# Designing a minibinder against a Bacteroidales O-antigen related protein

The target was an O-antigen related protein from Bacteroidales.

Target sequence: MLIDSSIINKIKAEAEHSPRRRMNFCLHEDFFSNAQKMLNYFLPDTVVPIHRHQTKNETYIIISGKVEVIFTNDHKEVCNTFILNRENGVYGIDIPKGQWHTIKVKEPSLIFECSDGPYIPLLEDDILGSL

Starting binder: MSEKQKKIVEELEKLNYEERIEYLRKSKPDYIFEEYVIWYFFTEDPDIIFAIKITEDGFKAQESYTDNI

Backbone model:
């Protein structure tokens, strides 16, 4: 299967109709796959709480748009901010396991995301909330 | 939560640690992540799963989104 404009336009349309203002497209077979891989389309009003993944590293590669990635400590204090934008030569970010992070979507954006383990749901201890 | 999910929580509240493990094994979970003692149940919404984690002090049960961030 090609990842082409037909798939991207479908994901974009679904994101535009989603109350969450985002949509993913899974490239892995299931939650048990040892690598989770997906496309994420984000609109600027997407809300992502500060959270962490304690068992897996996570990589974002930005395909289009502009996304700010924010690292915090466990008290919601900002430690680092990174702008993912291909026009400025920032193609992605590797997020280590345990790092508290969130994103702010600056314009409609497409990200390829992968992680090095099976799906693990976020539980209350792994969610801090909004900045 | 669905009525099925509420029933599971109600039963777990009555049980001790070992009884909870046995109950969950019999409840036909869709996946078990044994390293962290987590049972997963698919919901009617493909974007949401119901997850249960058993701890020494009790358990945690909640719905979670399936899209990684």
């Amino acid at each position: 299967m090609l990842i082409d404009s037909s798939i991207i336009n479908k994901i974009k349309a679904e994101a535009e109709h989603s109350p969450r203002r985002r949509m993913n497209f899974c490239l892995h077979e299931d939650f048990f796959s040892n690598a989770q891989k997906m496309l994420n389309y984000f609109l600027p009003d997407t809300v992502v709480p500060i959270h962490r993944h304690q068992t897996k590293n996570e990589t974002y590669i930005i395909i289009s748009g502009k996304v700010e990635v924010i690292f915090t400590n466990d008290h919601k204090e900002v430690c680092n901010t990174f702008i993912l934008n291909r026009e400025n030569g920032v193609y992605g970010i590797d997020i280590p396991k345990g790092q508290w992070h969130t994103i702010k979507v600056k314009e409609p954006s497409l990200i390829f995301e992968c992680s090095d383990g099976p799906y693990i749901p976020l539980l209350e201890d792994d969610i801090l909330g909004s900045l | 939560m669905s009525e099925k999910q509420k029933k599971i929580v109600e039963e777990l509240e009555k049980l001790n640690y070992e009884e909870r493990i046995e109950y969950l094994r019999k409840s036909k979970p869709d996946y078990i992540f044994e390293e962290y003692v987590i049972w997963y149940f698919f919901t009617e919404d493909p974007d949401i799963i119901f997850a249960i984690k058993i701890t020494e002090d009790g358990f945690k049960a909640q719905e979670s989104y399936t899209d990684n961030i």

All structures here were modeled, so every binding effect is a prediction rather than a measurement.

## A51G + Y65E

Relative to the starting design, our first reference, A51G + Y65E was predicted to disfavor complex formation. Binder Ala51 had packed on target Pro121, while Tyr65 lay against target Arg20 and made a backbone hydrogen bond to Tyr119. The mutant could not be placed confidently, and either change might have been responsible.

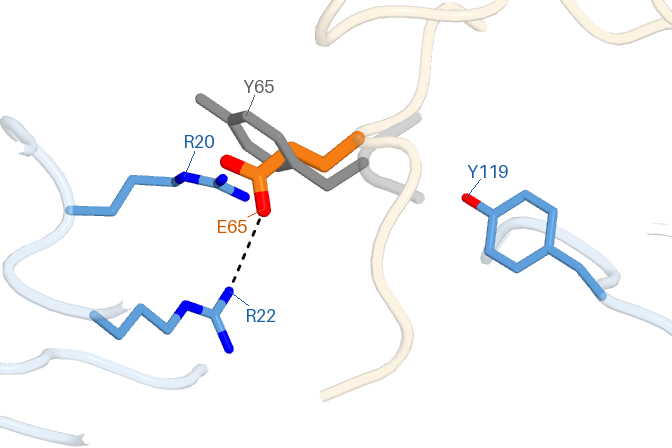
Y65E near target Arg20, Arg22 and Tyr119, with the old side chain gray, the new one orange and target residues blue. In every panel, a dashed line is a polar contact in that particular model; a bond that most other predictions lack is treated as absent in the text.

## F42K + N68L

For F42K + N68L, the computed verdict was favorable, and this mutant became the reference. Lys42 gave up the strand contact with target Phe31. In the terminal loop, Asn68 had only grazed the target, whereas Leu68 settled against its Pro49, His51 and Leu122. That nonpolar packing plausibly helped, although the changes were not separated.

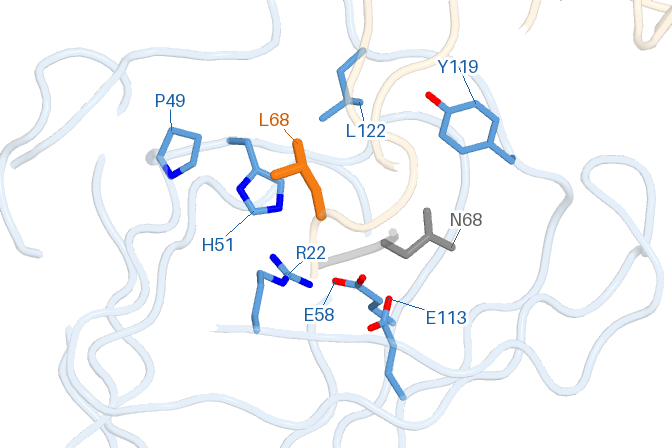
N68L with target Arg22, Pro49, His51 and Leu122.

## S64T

» **ACTION ITEM**: The entries should be printed again exactly as written, leaving all pictures out.

» **PROBLEM SOLUTION**:
# Designing a minibinder against a Bacteroidales O-antigen related protein

The target was an O-antigen related protein from Bacteroidales.

Target sequence: MLIDSSIINKIKAEAEHSPRRRMNFCLHEDFFSNAQKMLNYFLPDTVVPIHRHQTKNETYIIISGKVEVIFTNDHKEVCNTFILNRENGVYGIDIPKGQWHTIKVKEPSLIFECSDGPYIPLLEDDILGSL

Starting binder: MSEKQKKIVEELEKLNYEERIEYLRKSKPDYIFEEYVIWYFFTEDPDIIFAIKITEDGFKAQESYTDNI

Backbone model:
């Protein structure tokens, strides 16, 4: 299967109709796959709480748009901010396991995301909330 | 939560640690992540799963989104 404009336009349309203002497209077979891989389309009003993944590293590669990635400590204090934008030569970010992070979507954006383990749901201890 | 999910929580509240493990094994979970003692149940919404984690002090049960961030 090609990842082409037909798939991207479908994901974009679904994101535009989603109350969450985002949509993913899974490239892995299931939650048990040892690598989770997906496309994420984000609109600027997407809300992502500060959270962490304690068992897996996570990589974002930005395909289009502009996304700010924010690292915090466990008290919601900002430690680092990174702008993912291909026009400025920032193609992605590797997020280590345990790092508290969130994103702010600056314009409609497409990200390829992968992680090095099976799906693990976020539980209350792994969610801090909004900045 | 669905009525099925509420029933599971109600039963777990009555049980001790070992009884909870046995109950969950019999409840036909869709996946078990044994390293962290987590049972997963698919919901009617493909974007949401119901997850249960058993701890020494009790358990945690909640719905979670399936899209990684």
């Amino acid at each position: 299967m090609l990842i082409d404009s037909s798939i991207i336009n479908k994901i974009k349309a679904e994101a535009e109709h989603s109350p969450r203002r985002r949509m993913n497209f899974c490239l892995h077979e299931d939650f048990f796959s040892n690598a989770q891989k997906m496309l994420n389309y984000f609109l600027p009003d997407t809300v992502v709480p500060i959270h962490r993944h304690q068992t897996k590293n996570e990589t974002y590669i930005i395909i289009s748009g502009k996304v700010e990635v924010i690292f915090t400590n466990d008290h919601k204090e900002v430690c680092n901010t990174f702008i993912l934008n291909r026009e400025n030569g920032v193609y992605g970010i590797d997020i280590p396991k345990g790092q508290w992070h969130t994103i702010k979507v600056k314009e409609p954006s497409l990200i390829f995301e992968c992680s090095d383990g099976p799906y693990i749901p976020l539980l209350e201890d792994d969610i801090l909330g909004s900045l | 939560m669905s009525e099925k999910q509420k029933k599971i929580v109600e039963e777990l509240e009555k049980l001790n640690y070992e009884e909870r493990i046995e109950y969950l094994r019999k409840s036909k979970p869709d996946y078990i992540f044994e390293e962290y003692v987590i049972w997963y149940f698919f919901t009617e919404d493909p974007d949401i799963i119901f997850a249960i984690k058993i701890t020494e002090d009790g358990f945690k049960a909640q719905e979670s989104y399936t899209d990684n961030i």

All structures here were modeled, so every binding effect is a prediction rather than a measurement.

## A51G + Y65E

Relative to the starting design, our first reference, A51G + Y65E was predicted to disfavor complex formation. Binder Ala51 had packed on target Pro121, while Tyr65 lay against target Arg20 and made a backbone hydrogen bond to Tyr119. The mutant could not be placed confidently, and either change might have been responsible.

Y65E near target Arg20, Arg22 and Tyr119, with the old side chain gray, the new one orange and target residues blue. In every panel, a dashed line is a polar contact in that particular model; a bond that most other predictions lack is treated as absent in the text.

## F42K + N68L

For F42K + N68L, the computed verdict was favorable, and this mutant became the reference. Lys42 gave up the strand contact with target Phe31. In the terminal loop, Asn68 had only grazed the target, whereas Leu68 settled against its Pro49, His51 and Leu122. That nonpolar packing plausibly helped, although the changes were not separated.

N68L with target Arg22, Pro49, His51 and Leu122.

## S64T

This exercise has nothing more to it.